WHAT THE TASK REQUIRES
Report all lines below with the word "described".

--------------------------------------------------

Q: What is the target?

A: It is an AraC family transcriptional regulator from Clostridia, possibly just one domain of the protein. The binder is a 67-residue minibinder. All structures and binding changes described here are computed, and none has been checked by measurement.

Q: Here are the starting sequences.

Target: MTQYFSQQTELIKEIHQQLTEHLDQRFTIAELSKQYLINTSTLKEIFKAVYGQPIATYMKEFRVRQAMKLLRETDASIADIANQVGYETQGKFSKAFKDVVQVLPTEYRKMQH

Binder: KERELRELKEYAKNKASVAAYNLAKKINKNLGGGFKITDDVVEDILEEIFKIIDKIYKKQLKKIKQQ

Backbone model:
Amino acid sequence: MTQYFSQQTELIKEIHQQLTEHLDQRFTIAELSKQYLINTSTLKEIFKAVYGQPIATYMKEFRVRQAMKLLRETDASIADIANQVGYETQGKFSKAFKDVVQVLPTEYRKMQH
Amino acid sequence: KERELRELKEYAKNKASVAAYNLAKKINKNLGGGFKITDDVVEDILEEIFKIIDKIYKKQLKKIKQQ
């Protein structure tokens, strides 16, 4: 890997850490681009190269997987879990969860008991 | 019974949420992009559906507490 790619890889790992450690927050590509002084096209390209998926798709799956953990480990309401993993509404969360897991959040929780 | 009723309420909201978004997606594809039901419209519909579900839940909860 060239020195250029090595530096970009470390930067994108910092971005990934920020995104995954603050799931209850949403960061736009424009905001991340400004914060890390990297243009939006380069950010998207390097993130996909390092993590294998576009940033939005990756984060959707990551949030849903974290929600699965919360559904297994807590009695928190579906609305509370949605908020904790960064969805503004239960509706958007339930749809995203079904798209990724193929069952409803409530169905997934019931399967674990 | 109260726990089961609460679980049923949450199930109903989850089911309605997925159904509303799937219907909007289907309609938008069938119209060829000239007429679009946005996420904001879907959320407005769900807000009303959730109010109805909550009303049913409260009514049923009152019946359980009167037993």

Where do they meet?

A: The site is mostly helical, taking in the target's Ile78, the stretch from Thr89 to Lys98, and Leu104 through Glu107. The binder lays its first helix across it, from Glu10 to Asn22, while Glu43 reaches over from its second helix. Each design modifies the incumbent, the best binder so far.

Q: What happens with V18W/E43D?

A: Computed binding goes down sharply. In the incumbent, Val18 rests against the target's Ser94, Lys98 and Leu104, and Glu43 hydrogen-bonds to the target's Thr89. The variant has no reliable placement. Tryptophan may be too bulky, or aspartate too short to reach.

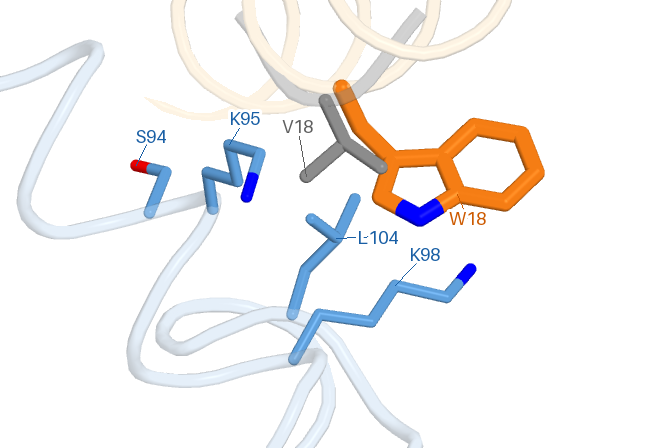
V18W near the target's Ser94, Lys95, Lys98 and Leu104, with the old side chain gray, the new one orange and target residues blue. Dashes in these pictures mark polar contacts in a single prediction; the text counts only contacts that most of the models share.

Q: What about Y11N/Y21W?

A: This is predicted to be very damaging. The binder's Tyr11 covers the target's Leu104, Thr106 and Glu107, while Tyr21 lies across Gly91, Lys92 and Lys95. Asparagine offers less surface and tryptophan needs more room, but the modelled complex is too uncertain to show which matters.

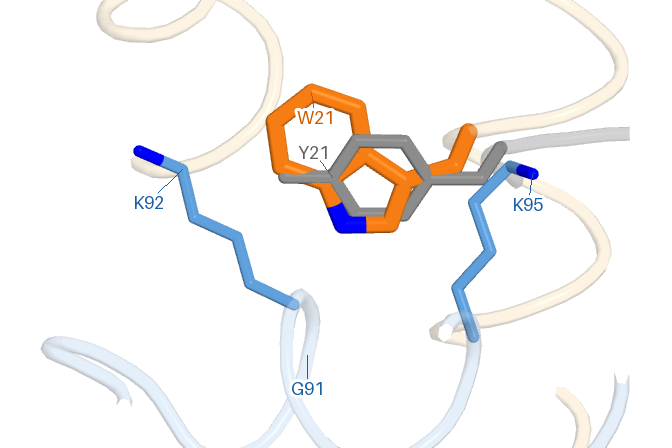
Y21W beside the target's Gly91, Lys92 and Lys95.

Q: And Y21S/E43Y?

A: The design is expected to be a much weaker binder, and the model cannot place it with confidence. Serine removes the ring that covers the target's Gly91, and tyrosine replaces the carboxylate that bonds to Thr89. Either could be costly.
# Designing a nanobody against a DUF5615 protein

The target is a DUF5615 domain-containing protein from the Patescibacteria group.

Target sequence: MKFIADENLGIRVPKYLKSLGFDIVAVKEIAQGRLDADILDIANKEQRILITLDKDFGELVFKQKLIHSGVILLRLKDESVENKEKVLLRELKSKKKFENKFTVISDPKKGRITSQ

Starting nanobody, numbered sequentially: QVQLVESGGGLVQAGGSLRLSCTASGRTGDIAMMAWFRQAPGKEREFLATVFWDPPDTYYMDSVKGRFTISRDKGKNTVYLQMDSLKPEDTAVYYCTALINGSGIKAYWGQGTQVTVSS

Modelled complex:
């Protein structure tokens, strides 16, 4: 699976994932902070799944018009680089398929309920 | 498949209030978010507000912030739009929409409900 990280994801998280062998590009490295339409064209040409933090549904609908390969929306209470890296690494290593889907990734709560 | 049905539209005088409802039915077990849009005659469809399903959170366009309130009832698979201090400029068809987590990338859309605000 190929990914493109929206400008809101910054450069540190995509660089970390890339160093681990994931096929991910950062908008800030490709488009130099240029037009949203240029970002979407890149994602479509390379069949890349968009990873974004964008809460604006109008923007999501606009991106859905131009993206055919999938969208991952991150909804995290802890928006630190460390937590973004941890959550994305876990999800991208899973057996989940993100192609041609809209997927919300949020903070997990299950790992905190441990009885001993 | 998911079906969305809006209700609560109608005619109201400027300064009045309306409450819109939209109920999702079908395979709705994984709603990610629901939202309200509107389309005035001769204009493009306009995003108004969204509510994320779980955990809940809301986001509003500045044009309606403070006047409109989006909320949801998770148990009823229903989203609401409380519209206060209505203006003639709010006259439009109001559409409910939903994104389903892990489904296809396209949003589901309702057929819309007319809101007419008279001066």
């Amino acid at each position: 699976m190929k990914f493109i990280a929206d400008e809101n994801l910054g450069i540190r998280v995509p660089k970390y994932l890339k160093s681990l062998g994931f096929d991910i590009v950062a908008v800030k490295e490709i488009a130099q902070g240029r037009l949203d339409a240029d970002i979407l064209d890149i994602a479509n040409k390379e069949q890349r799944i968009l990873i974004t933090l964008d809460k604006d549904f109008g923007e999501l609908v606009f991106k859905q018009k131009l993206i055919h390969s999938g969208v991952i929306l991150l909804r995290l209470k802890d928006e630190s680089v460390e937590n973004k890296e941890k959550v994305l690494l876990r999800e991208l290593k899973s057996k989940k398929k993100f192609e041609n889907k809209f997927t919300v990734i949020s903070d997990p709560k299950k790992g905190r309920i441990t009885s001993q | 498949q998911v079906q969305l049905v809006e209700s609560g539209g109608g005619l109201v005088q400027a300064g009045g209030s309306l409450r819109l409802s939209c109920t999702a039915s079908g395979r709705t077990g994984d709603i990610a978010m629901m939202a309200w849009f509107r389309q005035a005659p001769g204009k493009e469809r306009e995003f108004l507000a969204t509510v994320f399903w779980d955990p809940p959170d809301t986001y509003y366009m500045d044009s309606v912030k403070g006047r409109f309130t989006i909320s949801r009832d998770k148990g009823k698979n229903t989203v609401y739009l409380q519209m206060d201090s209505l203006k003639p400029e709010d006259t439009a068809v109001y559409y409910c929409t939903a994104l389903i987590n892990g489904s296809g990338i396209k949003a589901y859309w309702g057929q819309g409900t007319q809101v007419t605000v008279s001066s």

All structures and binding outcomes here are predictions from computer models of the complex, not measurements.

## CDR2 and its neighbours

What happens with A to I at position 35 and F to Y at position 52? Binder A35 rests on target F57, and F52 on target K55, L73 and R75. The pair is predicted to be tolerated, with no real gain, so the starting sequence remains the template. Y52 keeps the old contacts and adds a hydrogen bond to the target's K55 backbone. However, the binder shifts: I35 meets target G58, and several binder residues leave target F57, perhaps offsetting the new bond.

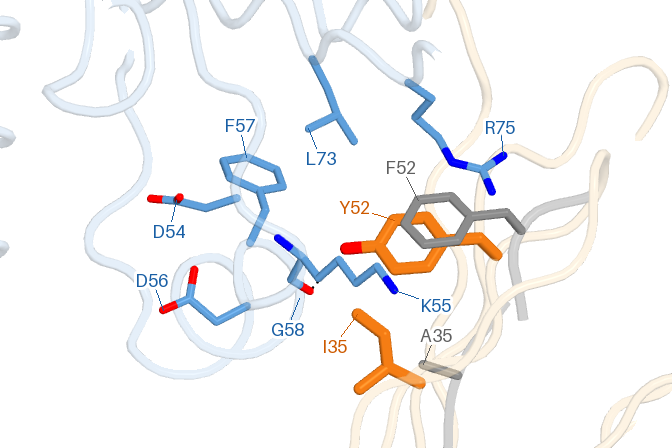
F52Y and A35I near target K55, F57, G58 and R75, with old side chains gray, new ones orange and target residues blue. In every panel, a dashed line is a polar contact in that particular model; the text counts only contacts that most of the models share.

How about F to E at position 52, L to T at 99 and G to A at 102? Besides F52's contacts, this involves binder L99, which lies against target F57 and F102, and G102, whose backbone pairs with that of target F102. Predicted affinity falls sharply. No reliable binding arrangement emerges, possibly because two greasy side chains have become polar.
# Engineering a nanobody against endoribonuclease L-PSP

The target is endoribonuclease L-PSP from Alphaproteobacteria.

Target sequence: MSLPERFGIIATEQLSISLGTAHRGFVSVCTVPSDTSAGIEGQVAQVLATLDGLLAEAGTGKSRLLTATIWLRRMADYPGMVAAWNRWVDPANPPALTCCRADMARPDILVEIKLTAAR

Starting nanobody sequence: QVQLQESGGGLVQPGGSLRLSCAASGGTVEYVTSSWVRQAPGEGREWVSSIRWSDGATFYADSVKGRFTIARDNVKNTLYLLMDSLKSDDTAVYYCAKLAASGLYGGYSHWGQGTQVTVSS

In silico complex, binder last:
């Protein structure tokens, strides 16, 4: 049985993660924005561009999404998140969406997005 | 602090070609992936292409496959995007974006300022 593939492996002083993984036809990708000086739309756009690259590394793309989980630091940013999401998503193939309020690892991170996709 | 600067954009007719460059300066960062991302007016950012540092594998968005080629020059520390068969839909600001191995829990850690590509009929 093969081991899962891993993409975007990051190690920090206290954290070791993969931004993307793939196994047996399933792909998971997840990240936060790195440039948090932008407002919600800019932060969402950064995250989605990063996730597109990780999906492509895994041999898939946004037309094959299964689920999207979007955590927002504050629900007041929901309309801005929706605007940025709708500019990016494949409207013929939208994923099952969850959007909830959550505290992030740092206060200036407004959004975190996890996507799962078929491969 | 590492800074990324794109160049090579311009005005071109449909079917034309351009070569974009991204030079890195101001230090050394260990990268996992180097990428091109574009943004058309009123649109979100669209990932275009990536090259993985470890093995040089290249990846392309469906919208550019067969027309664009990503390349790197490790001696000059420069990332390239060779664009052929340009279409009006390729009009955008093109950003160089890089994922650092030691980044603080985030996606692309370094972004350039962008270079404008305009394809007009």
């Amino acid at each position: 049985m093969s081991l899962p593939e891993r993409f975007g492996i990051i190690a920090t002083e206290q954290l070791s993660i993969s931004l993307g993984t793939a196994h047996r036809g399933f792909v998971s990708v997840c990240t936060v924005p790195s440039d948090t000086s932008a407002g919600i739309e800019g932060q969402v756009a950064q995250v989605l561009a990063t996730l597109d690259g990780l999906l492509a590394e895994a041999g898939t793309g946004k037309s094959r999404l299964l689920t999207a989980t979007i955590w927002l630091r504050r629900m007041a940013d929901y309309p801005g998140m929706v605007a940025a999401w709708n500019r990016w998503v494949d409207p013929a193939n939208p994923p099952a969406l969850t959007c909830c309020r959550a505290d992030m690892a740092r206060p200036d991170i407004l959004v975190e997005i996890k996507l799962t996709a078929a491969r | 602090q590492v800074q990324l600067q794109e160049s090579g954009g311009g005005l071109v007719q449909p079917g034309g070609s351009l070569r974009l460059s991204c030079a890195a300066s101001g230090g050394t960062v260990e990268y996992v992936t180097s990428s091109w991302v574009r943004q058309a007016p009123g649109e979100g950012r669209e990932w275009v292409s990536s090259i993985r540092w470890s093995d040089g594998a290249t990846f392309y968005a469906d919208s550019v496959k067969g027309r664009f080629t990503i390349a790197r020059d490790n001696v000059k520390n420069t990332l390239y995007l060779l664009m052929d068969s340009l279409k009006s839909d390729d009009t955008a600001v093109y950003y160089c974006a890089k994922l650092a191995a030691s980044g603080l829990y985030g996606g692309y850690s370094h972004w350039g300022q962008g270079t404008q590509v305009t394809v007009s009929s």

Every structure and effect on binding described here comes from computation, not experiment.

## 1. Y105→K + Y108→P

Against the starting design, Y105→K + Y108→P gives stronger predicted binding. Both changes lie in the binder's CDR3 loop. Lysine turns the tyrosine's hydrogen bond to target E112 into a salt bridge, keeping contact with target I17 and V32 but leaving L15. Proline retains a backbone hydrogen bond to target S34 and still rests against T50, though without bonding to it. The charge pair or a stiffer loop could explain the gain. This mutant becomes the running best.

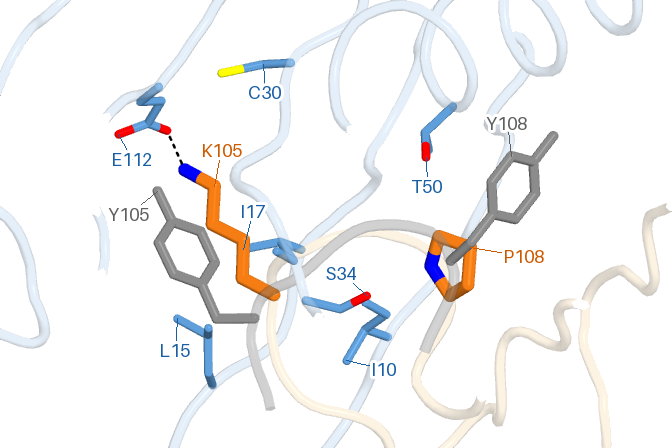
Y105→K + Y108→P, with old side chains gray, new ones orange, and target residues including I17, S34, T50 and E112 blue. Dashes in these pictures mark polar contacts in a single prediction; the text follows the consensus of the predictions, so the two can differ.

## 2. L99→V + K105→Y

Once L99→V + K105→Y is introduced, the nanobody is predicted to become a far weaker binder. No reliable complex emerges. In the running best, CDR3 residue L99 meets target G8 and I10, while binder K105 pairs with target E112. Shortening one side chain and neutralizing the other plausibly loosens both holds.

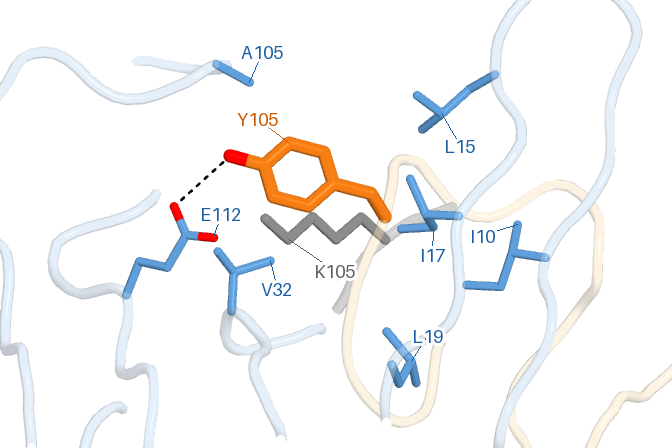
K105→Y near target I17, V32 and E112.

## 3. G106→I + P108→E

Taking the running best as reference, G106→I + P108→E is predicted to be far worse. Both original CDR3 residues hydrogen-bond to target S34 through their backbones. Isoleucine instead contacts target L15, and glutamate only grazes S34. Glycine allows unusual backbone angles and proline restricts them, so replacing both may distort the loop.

--------------------------------------------------

FINISHED TASK
A: It is an AraC family transcriptional regulator from Clostridia, possibly just one domain of the protein. The binder is a 67-residue minibinder. All structures and binding changes described here are computed, and none has been checked by measurement.
Every structure and effect on binding described here comes from computation, not experiment.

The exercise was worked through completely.